> On Aug 4, 2015, at 12:17 PM, Kieran O'Leary <kieran.ole...@irishfilm.ie> 
> wrote:
> 
> On Tue, Aug 04, 2015 at 10:21:30 -0400, Dave Rice wrote:
>> You could try:
>> ffmpeg -i  uncommented.mov -map 0 -c copy -metadata comment="your comments 
>> here" commented.mov
> 
> Thanks Dave. I tried it without the mapping and it worked perfectly. It even 
> showed up in mediainfo. Are there some instances where the mapping is 
> required? Does it have something to do with ffmpeg only outputting 1 audio 
> track by default? 

Yes by default ffmpeg maps the first or most appropriate track for audio and 
video, so -map 0 maps all tracks.

>> The output file may have other differences besides simply adding the 
>> metadata. It is demuxed then muxed again to >a >new file, so if the input 
>> contains atoms that are not understood by the muxer than they may be missing 
>> in the >output. >There are some other tools that allow editing in place on 
>> quicktime by junking the moov atom and appending >a new >one, perhaps 
>> http://www.omino.com/sw/qt_tools/man/qt_info.html or apple's automator.
> 
> This sounds worrying.What kind of information could get lost?

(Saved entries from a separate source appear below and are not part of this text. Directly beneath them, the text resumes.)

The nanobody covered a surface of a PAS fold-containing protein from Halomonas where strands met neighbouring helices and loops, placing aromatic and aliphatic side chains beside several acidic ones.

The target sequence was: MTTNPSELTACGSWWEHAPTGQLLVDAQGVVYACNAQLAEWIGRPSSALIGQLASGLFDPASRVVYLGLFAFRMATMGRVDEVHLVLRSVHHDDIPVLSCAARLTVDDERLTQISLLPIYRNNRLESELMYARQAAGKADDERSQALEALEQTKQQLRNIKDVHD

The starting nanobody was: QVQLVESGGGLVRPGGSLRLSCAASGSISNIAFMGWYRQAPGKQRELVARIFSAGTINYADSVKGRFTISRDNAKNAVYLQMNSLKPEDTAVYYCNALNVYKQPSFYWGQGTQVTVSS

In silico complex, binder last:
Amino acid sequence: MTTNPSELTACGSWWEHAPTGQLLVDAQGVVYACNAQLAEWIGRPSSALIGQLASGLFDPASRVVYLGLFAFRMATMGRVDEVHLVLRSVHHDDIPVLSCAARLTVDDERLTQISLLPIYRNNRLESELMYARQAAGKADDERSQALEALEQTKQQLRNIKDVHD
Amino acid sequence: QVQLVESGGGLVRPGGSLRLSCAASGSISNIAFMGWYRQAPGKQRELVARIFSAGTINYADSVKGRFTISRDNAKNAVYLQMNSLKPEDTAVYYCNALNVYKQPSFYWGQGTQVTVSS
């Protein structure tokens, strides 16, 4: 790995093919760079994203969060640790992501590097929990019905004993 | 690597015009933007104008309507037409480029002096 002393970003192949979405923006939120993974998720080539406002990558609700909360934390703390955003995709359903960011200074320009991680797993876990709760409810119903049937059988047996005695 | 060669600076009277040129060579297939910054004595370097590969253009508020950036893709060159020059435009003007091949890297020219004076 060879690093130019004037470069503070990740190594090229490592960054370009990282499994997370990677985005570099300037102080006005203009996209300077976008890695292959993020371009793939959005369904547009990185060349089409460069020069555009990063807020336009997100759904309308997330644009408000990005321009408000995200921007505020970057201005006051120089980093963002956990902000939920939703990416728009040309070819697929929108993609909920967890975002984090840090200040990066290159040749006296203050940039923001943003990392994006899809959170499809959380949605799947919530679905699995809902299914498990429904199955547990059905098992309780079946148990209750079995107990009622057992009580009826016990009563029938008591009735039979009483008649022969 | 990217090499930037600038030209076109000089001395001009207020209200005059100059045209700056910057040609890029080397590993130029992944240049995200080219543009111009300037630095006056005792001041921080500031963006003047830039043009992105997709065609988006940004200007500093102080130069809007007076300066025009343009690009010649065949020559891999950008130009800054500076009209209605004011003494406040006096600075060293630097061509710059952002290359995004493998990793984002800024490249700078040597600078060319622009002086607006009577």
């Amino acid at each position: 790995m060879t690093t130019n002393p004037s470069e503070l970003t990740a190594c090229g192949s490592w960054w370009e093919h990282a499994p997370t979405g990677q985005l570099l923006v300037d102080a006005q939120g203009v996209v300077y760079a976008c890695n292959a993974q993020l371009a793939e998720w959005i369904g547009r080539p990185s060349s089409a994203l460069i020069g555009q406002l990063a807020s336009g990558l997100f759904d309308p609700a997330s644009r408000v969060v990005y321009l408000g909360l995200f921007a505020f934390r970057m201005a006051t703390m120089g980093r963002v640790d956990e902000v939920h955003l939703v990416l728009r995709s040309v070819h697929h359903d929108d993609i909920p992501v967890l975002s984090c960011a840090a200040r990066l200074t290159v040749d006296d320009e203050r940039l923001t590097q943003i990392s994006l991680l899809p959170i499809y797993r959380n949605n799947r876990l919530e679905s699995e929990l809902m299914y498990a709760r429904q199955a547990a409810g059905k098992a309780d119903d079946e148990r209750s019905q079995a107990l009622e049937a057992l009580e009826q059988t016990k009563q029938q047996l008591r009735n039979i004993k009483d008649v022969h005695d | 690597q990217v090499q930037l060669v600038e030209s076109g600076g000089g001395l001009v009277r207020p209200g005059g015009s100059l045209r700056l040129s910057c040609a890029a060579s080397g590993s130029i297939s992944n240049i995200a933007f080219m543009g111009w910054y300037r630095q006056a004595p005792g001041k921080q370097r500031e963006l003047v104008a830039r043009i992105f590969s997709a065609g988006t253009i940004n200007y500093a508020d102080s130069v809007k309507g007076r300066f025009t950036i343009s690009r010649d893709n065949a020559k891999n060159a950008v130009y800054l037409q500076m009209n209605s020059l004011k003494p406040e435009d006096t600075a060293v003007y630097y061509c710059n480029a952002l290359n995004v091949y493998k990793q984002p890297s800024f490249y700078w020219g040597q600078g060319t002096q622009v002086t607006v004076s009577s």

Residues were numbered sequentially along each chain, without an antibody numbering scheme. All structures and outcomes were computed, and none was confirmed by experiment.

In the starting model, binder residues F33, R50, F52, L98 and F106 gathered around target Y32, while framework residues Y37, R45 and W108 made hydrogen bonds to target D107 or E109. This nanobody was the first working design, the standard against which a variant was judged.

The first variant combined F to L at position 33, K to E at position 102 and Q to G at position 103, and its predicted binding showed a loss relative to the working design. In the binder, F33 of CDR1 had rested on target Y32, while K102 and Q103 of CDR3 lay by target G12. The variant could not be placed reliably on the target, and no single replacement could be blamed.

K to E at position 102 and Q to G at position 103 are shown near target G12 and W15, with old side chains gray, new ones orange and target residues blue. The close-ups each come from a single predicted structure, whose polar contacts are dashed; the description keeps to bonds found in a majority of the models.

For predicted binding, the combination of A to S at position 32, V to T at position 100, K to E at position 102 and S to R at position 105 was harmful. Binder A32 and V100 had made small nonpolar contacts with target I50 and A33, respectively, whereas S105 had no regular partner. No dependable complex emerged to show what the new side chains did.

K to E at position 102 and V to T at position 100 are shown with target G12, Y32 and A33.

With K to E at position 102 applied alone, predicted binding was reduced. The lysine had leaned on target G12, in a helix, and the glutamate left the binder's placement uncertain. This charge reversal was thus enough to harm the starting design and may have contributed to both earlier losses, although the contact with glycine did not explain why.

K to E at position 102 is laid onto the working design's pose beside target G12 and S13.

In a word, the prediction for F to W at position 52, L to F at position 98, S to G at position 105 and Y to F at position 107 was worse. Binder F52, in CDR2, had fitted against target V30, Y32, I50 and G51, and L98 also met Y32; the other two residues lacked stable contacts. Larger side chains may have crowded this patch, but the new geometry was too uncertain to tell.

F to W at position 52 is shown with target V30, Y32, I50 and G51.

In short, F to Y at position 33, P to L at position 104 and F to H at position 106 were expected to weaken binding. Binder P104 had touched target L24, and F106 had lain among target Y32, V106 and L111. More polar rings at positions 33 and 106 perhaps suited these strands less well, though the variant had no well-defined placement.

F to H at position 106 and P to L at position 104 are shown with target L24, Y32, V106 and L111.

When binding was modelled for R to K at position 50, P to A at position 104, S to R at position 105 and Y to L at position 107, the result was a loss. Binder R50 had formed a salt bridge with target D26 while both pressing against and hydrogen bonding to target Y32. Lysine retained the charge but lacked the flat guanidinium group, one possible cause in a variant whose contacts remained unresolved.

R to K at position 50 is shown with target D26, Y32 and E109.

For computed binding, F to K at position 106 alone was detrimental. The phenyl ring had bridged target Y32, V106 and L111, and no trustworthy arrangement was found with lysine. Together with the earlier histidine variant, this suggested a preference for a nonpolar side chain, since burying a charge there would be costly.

I have some files with a proprietary atom created by a broadcast system that 
contains contextual info on the creation of the file. This metadata wouldn't be 
preserved in the example above. You could use an atom inspector to view the 
file before and after to determine if there is any meaningful difference. Still 
in archival work I don't think I would recommend modifying file the to insert 
an id, perhaps this is better done in an external database.